**Given information**
*****

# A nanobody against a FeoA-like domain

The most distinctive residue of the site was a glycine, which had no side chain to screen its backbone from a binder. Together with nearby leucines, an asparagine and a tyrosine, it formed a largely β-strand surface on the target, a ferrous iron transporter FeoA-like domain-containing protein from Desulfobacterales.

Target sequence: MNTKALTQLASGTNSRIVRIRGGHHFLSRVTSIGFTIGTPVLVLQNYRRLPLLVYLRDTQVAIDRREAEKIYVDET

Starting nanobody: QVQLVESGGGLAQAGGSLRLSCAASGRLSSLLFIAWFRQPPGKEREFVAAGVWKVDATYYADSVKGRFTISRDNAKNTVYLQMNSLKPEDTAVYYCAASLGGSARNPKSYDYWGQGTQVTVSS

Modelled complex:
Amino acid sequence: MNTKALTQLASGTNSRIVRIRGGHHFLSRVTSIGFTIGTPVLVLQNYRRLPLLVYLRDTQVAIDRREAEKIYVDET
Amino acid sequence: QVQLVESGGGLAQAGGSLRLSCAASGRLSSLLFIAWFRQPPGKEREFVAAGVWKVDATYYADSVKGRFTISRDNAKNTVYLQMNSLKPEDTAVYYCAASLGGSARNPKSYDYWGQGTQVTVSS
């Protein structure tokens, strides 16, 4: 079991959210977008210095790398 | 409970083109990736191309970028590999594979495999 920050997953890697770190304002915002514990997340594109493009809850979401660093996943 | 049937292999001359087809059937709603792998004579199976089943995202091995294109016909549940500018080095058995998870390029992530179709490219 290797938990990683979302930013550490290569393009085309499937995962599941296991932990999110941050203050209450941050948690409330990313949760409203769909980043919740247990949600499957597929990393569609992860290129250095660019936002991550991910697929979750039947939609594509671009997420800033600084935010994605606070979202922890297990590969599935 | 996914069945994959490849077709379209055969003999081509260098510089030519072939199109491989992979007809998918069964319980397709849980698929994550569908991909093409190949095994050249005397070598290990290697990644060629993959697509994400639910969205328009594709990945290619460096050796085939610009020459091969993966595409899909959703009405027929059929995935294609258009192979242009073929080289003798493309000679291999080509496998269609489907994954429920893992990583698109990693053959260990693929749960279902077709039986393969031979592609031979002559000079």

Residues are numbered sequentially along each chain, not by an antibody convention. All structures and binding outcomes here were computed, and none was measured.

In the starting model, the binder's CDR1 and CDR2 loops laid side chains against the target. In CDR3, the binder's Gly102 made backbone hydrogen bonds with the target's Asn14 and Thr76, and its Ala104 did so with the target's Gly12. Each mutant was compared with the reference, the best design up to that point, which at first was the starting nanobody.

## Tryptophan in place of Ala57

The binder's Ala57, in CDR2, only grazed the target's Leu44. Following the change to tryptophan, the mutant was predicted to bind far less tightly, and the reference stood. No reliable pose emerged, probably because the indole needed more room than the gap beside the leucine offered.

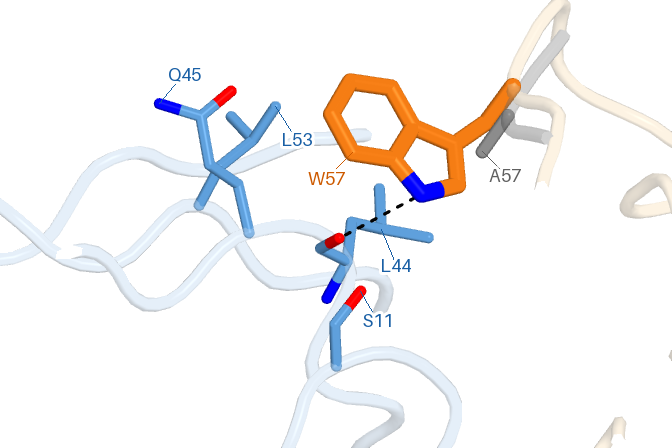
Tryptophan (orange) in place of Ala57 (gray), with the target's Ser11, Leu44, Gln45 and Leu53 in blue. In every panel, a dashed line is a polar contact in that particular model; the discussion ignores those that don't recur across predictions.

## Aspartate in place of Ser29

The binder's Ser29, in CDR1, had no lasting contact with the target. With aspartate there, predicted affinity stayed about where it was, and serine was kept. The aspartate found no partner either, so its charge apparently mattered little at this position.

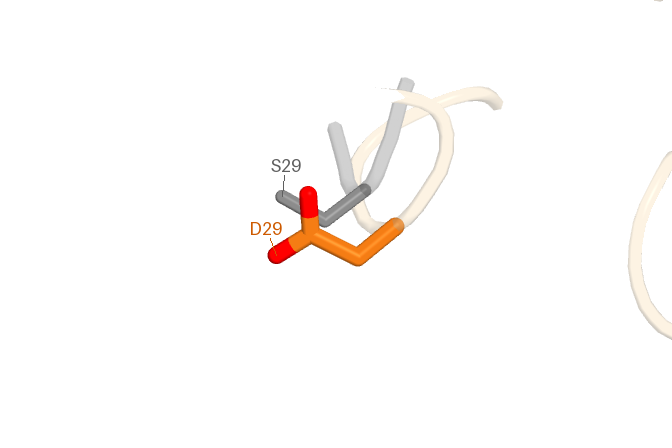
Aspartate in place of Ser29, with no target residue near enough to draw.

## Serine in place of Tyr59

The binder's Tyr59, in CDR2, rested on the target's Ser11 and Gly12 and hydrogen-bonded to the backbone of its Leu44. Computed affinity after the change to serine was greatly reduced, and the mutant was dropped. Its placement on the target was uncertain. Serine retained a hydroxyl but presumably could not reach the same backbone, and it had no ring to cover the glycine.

*****

In the records above, the lines containing the string "sequence" should be counted; give only the total.

3